** Opening RECORDS PROVIDED block **
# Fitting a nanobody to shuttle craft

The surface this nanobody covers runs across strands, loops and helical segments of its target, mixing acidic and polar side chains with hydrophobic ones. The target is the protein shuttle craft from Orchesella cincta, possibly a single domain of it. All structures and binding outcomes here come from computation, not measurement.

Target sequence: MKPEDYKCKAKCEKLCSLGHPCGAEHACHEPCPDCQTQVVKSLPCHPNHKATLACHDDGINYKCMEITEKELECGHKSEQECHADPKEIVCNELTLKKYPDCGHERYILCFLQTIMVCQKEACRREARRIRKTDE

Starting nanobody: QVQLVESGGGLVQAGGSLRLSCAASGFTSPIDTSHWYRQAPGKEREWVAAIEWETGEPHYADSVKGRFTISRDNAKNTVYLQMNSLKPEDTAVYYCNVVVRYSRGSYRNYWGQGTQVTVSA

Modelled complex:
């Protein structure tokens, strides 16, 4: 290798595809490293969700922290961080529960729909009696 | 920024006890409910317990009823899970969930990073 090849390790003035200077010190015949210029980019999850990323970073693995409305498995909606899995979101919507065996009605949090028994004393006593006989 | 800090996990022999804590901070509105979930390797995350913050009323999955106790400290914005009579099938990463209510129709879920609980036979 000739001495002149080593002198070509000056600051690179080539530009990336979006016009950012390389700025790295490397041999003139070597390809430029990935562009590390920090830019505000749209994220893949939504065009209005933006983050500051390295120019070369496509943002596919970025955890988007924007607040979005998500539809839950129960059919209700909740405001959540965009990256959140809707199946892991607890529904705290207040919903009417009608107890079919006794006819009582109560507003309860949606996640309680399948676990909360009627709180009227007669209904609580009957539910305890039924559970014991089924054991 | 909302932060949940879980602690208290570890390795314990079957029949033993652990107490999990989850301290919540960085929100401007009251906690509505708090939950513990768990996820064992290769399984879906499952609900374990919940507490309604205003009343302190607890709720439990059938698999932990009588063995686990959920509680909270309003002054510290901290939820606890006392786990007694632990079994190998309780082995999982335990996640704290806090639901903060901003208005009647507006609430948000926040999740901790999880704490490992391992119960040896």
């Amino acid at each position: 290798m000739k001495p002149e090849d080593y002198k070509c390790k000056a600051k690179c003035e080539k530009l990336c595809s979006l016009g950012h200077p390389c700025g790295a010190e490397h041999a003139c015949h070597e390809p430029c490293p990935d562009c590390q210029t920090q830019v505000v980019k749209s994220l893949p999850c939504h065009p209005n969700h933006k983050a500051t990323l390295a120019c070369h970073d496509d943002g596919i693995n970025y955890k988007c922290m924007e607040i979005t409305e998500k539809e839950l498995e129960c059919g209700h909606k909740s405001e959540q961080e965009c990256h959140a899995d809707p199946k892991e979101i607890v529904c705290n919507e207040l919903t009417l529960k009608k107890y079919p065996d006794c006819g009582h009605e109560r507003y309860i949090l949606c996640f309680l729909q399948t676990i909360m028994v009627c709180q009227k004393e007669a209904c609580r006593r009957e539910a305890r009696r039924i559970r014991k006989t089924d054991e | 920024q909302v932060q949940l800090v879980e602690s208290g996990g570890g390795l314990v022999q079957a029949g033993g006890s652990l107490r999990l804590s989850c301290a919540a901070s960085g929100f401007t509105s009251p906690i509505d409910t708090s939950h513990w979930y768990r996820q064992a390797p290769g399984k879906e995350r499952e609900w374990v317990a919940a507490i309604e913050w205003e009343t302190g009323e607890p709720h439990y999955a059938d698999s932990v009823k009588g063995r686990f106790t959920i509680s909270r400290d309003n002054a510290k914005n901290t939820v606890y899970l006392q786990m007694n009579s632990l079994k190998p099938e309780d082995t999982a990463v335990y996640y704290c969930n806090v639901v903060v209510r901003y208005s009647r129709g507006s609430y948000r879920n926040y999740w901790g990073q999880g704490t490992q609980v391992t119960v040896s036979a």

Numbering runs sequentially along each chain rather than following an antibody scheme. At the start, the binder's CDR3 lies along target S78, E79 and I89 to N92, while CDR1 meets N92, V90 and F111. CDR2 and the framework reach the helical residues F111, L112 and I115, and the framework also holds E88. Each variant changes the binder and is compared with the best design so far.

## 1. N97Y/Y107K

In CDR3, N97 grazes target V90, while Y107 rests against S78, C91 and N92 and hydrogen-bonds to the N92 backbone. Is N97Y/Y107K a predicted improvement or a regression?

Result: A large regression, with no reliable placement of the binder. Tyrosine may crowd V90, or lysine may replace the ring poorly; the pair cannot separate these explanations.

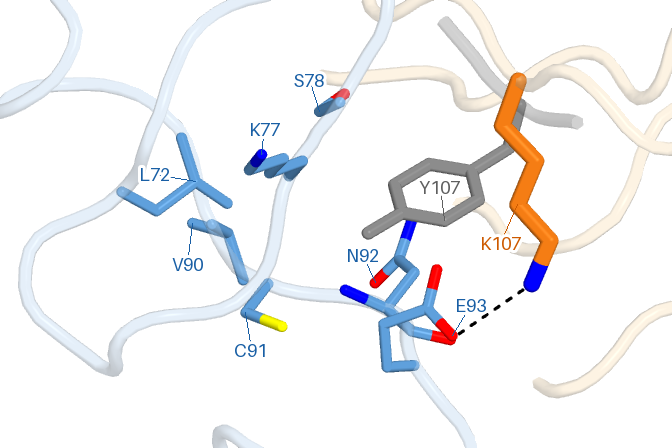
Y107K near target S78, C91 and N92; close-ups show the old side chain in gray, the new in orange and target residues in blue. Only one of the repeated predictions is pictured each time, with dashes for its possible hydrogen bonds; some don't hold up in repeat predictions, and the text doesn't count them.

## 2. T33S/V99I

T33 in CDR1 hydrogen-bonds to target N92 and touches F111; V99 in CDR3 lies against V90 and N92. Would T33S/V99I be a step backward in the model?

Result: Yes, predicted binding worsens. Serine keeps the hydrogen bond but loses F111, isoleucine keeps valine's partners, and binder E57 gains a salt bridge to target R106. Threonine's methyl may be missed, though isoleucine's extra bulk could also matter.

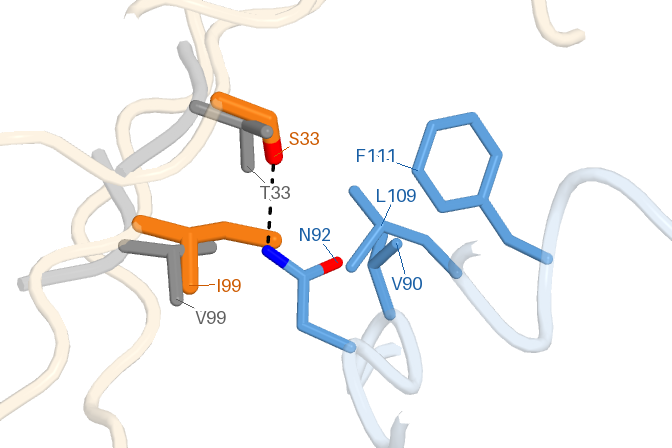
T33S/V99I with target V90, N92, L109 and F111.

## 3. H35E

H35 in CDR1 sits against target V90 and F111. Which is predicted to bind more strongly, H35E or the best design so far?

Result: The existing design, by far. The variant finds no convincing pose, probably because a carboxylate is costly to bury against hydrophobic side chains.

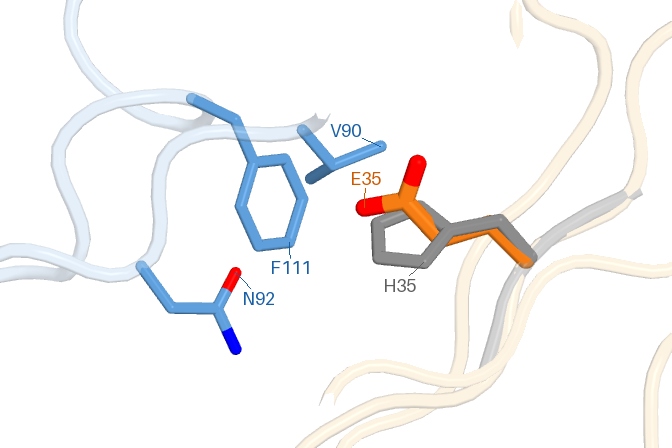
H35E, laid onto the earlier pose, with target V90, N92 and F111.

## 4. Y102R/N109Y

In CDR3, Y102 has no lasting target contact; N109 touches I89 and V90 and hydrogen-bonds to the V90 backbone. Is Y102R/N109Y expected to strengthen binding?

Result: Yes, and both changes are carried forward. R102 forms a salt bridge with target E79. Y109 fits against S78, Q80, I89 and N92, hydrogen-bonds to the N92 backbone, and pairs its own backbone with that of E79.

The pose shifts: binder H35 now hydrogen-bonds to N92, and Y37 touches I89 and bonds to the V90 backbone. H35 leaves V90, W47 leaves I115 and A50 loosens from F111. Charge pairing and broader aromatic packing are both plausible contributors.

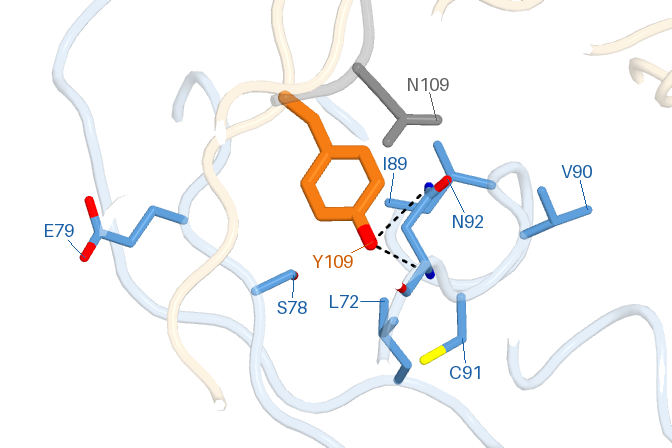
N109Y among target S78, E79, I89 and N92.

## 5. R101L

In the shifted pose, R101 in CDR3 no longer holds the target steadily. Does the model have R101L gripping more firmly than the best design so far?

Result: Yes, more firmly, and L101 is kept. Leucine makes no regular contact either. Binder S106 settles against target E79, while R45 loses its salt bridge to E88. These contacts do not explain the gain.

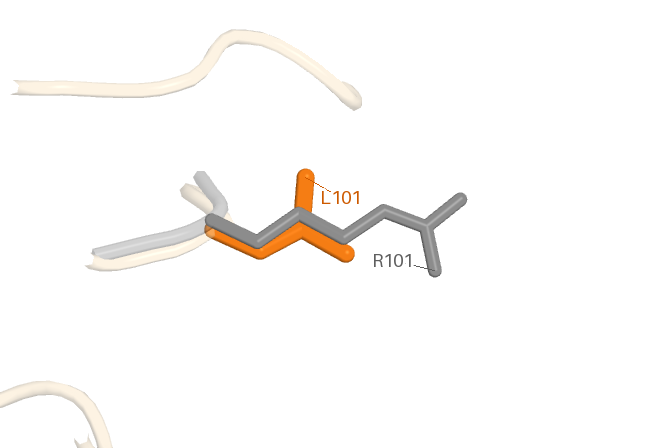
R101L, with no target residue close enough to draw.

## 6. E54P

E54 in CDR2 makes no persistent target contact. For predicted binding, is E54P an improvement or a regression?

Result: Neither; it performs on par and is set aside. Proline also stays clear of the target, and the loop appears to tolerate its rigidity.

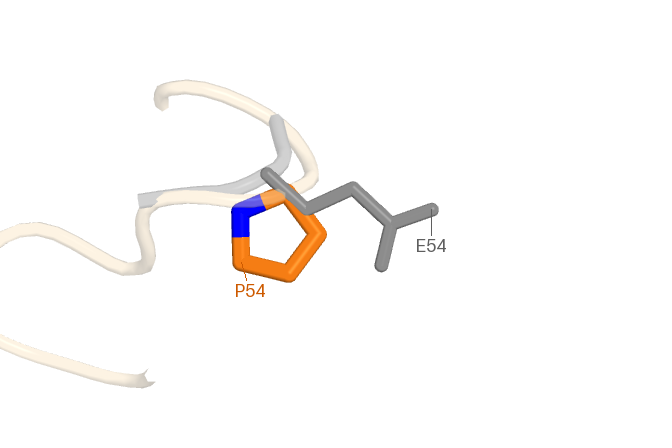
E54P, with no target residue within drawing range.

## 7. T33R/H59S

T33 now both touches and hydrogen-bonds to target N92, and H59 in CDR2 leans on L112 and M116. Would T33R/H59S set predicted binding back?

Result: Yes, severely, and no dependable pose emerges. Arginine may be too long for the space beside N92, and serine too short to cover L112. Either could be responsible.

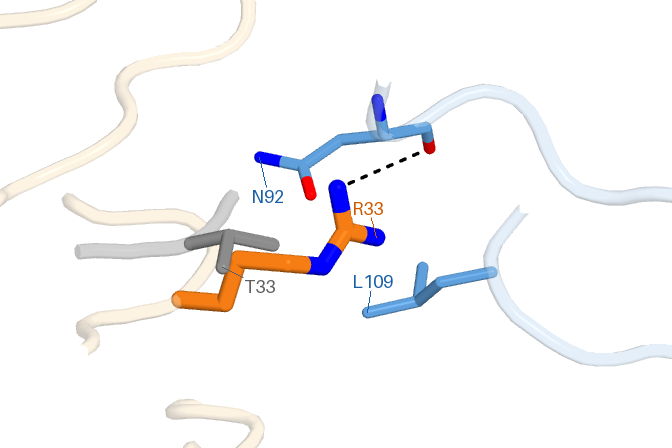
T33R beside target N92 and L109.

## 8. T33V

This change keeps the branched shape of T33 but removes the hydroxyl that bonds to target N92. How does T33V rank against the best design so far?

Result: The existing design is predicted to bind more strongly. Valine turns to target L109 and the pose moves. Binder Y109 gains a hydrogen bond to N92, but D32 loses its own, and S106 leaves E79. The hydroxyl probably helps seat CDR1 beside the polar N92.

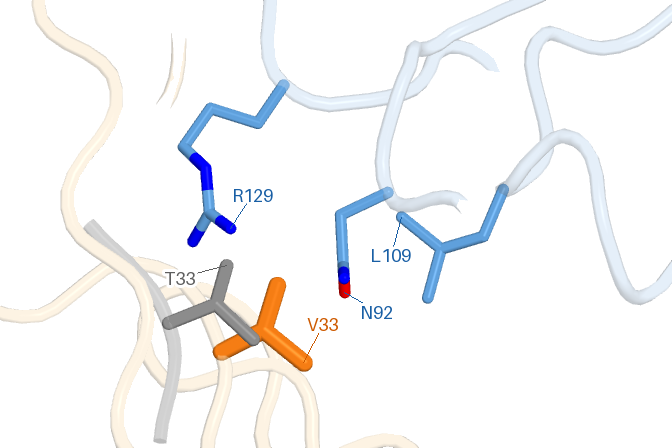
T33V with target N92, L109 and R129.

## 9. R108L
** Closing RECORDS PROVIDED block **
» **PROBLEM DETAILS**
Show all lines above holding "Would".

» **FINAL ANSWER**
T33 in CDR1 hydrogen-bonds to target N92 and touches F111; V99 in CDR3 lies against V90 and N92. Would T33S/V99I be a step backward in the model?
T33 now both touches and hydrogen-bonds to target N92, and H59 in CDR2 leans on L112 and M116. Would T33R/H59S set predicted binding back?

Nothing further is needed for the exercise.